"hg up -C" is also evil - ;-)

Kevin Bullock kbullock+mercurial at ringworld.org
Mon Nov 8 17:09:13 CST 2010


On Nov 8, 2010, at 11:31 AM, Haszlakiewicz, Eric wrote:

>> -----Original Message-----
>> From: Kevin Bullock [mailto:kbullock+mercurial at ringworld.org]
>> On Nov 8, 2010, at 10:37 AM, Haszlakiewicz, Eric wrote:
>>> The problem is that hg up does *not* invoke the usual merge machinery if
>> you go from one branch to another.
>> 
>> That was precisely my point, which is why it might be sensible to write
>> *.orig on an update crossing branches. The required `-C` flag is a clue
>> that it's doing something potentially destructive to your working dir.
> 
> I don't understand why you want .orig files.  I want to KEEP any changes in the files I have changed.  I don't want to move them to .orig files.  The only time I see it being useful to have .orig files is if there's a conflict during the update.

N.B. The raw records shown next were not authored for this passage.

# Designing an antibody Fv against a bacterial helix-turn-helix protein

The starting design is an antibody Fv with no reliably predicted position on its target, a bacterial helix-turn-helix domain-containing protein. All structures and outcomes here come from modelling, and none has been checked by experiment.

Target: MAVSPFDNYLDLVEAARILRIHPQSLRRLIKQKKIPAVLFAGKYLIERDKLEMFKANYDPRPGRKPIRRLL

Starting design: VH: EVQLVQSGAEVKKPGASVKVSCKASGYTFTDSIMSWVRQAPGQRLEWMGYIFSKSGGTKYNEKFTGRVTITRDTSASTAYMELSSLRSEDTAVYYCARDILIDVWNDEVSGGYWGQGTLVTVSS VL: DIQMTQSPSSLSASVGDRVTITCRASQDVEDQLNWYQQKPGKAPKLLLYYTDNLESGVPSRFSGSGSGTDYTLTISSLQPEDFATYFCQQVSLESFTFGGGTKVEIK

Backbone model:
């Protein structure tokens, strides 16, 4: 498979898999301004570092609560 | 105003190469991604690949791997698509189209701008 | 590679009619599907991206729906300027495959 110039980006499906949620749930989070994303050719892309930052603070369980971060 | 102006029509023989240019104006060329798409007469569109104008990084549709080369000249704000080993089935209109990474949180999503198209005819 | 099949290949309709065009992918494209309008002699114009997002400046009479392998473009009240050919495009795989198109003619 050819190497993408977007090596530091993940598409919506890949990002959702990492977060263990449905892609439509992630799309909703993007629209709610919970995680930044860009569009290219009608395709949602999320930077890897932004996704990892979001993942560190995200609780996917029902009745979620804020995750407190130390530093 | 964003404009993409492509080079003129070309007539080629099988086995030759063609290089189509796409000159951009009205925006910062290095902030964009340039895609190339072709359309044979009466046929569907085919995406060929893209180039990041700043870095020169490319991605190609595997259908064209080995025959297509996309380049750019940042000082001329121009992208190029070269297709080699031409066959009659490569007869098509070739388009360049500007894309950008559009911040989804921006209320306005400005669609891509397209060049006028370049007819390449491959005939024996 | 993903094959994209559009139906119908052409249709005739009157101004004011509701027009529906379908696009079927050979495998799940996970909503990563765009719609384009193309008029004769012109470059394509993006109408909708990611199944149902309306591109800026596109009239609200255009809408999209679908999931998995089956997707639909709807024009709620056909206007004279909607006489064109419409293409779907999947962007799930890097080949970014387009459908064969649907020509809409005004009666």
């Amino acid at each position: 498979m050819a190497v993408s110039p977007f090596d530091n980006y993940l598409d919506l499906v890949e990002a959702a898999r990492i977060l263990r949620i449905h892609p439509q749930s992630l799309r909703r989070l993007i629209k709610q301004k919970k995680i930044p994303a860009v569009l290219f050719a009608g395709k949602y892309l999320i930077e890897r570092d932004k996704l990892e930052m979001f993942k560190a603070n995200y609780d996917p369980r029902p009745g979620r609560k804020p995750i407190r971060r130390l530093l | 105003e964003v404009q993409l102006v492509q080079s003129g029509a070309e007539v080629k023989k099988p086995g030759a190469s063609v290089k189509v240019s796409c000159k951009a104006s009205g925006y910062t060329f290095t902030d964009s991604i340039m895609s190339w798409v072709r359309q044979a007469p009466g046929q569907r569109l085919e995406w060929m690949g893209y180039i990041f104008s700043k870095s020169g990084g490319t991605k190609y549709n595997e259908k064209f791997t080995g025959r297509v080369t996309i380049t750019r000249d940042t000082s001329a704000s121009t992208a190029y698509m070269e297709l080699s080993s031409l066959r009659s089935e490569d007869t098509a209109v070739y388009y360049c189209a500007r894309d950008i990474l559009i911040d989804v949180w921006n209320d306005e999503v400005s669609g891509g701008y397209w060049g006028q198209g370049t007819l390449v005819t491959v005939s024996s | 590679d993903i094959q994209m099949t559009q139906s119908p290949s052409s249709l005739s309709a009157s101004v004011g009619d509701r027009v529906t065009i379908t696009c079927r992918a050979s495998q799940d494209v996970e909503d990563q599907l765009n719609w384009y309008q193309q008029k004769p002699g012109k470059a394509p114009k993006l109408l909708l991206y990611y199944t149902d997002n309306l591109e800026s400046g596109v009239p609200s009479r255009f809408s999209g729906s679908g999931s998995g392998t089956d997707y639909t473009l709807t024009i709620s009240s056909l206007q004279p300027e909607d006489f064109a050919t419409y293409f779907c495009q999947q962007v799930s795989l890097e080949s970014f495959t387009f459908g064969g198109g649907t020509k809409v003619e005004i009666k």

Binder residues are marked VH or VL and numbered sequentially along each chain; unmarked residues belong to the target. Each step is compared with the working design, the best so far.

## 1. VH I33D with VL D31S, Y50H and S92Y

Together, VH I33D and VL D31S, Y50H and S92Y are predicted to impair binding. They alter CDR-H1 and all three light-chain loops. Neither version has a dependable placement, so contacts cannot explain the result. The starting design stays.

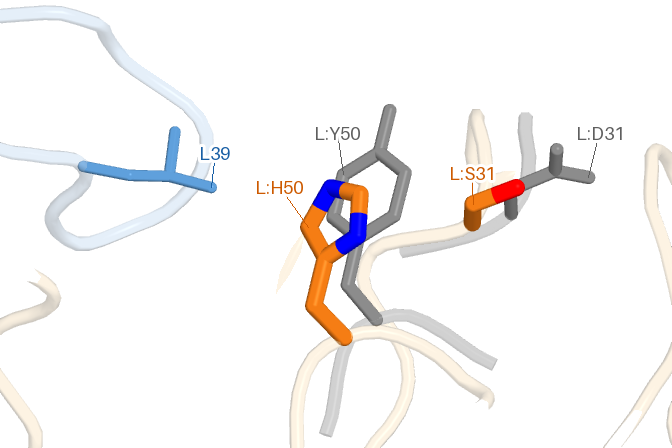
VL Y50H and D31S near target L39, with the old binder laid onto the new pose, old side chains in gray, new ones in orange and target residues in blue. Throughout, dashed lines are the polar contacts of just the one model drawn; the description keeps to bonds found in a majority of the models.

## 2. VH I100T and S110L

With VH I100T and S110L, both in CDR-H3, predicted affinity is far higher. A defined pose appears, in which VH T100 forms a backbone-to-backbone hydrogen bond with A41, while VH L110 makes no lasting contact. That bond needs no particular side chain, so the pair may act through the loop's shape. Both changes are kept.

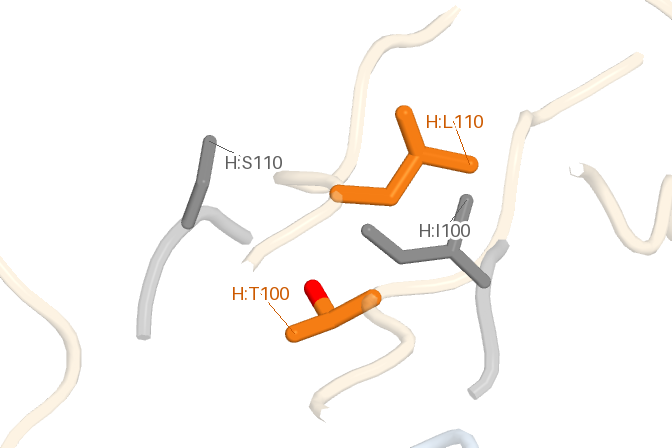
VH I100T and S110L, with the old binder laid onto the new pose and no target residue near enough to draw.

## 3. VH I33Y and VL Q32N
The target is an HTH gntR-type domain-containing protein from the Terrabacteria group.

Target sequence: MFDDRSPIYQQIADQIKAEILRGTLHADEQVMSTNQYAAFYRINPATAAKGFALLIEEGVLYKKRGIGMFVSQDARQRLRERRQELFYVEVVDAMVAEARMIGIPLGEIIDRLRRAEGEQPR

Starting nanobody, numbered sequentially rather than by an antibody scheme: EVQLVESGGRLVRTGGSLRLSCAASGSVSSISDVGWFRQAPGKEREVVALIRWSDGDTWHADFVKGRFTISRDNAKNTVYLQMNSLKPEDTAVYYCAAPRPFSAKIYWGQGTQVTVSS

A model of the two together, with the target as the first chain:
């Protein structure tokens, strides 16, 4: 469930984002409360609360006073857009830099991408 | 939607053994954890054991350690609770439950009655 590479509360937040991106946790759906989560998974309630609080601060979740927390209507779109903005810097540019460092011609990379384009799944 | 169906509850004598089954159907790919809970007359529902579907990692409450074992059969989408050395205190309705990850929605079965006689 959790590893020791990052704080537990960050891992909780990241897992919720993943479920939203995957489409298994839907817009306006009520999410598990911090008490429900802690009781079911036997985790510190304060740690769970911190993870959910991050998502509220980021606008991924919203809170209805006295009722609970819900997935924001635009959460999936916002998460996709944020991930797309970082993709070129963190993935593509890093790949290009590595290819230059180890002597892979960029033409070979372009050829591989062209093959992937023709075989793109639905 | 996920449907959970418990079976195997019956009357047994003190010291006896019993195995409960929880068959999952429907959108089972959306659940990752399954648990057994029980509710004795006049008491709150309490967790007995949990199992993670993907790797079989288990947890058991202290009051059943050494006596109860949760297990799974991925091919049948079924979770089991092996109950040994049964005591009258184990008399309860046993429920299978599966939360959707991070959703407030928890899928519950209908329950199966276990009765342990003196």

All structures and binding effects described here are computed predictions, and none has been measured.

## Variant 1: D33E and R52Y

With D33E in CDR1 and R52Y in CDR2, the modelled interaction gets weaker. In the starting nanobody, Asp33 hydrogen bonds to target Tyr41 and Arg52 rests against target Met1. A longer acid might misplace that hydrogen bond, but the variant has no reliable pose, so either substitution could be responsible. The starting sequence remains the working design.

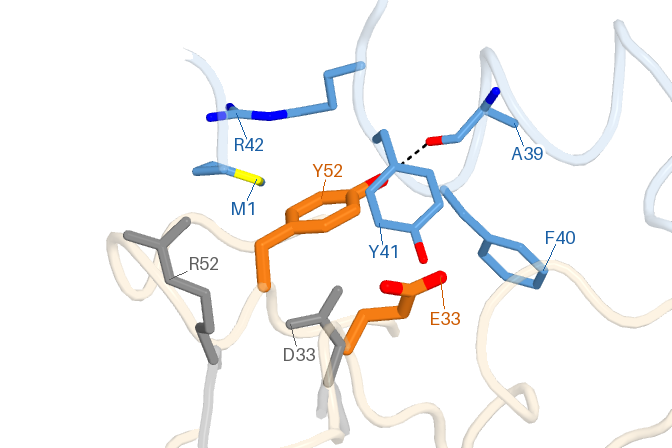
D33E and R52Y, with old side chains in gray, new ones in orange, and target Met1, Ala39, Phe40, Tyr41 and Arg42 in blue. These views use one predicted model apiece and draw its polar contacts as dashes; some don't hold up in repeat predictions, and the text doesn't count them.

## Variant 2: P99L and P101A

This is well beyond the original topic, though:

On 5 Nov 2010, at 7:12 AM, Marko Käning wrote:

> Yesterday I issued the command
> 
> 	$ hg up -C
> 
> actually believing that local changes would be moved into *.orig prior to 
> the clean update of my working copy.


I agree it'd be useful; I don't know if the merge machinery would even be _able_ to handle this in the general case, though. You'd have to do something like rebase the working dir (uncommitted!) changes onto the other branch, which is really multiple iterative merges, sometimes requiring manual fixup before the process can continue.

_I_ don't particularly want *.orig files, or care much whether the behavior changes from its current state.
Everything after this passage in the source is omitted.